* _TASK STATEMENT_
Give an exact copy of the lines from the beginning of the listing below to the "Computed backbone of" line, inclusive.
* * *
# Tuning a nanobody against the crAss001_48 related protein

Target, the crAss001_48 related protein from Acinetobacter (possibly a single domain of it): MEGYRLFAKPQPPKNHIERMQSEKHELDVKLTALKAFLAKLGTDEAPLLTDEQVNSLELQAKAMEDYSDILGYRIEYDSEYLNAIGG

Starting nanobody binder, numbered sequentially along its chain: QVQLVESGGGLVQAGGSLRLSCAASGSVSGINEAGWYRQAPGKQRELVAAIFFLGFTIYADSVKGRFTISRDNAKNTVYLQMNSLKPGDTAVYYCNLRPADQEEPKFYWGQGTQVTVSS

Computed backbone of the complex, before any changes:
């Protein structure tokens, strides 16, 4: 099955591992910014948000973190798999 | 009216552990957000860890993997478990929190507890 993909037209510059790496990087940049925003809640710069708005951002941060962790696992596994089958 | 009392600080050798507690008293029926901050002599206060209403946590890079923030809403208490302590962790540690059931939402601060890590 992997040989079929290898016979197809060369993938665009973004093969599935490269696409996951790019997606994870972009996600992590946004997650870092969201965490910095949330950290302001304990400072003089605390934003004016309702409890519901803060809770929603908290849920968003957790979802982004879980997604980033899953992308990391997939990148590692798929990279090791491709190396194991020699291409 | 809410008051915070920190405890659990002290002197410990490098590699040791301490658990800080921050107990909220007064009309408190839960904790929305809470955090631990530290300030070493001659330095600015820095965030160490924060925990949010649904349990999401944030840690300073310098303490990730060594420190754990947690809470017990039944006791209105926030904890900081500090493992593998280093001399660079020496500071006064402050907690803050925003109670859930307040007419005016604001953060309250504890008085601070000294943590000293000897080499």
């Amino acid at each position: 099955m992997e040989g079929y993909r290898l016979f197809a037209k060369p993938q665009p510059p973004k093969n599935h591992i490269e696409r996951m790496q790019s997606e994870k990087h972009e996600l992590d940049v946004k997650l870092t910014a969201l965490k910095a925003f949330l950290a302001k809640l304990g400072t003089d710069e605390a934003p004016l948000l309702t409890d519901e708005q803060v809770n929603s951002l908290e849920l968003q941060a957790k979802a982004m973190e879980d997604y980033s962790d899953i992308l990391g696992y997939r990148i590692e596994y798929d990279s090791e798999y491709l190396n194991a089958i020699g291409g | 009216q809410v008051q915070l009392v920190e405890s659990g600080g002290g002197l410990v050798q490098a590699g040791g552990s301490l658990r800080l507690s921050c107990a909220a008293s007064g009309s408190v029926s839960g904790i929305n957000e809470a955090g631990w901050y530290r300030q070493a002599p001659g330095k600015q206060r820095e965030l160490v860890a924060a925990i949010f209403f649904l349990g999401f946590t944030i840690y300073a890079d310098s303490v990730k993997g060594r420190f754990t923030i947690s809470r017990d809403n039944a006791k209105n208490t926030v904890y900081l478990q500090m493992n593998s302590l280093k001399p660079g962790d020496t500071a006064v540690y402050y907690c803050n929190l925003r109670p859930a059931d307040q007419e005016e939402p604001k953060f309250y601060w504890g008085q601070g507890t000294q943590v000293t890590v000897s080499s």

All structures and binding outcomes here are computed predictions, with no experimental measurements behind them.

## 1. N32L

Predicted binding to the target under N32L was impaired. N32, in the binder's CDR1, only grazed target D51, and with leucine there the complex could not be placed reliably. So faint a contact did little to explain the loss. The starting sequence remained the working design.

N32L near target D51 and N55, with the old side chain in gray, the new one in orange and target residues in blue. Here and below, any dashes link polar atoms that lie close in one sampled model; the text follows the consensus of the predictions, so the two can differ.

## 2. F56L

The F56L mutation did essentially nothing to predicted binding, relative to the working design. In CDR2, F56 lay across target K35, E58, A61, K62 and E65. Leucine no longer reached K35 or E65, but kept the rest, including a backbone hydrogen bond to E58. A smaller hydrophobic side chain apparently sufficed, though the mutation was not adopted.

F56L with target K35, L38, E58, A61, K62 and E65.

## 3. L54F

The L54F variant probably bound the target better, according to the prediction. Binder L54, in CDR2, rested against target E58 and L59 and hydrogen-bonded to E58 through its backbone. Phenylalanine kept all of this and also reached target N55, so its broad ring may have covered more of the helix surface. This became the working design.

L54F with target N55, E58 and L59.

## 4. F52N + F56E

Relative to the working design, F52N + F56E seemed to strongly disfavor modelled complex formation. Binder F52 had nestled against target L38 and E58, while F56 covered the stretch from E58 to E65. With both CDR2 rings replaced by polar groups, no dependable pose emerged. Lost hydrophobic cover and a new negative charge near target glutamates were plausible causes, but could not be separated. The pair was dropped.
* * *
* _RESULT_
# Tuning a nanobody against the crAss001_48 related protein

Target, the crAss001_48 related protein from Acinetobacter (possibly a single domain of it): MEGYRLFAKPQPPKNHIERMQSEKHELDVKLTALKAFLAKLGTDEAPLLTDEQVNSLELQAKAMEDYSDILGYRIEYDSEYLNAIGG

Starting nanobody binder, numbered sequentially along its chain: QVQLVESGGGLVQAGGSLRLSCAASGSVSGINEAGWYRQAPGKQRELVAAIFFLGFTIYADSVKGRFTISRDNAKNTVYLQMNSLKPGDTAVYYCNLRPADQEEPKFYWGQGTQVTVSS

Computed backbone of the complex, before any changes:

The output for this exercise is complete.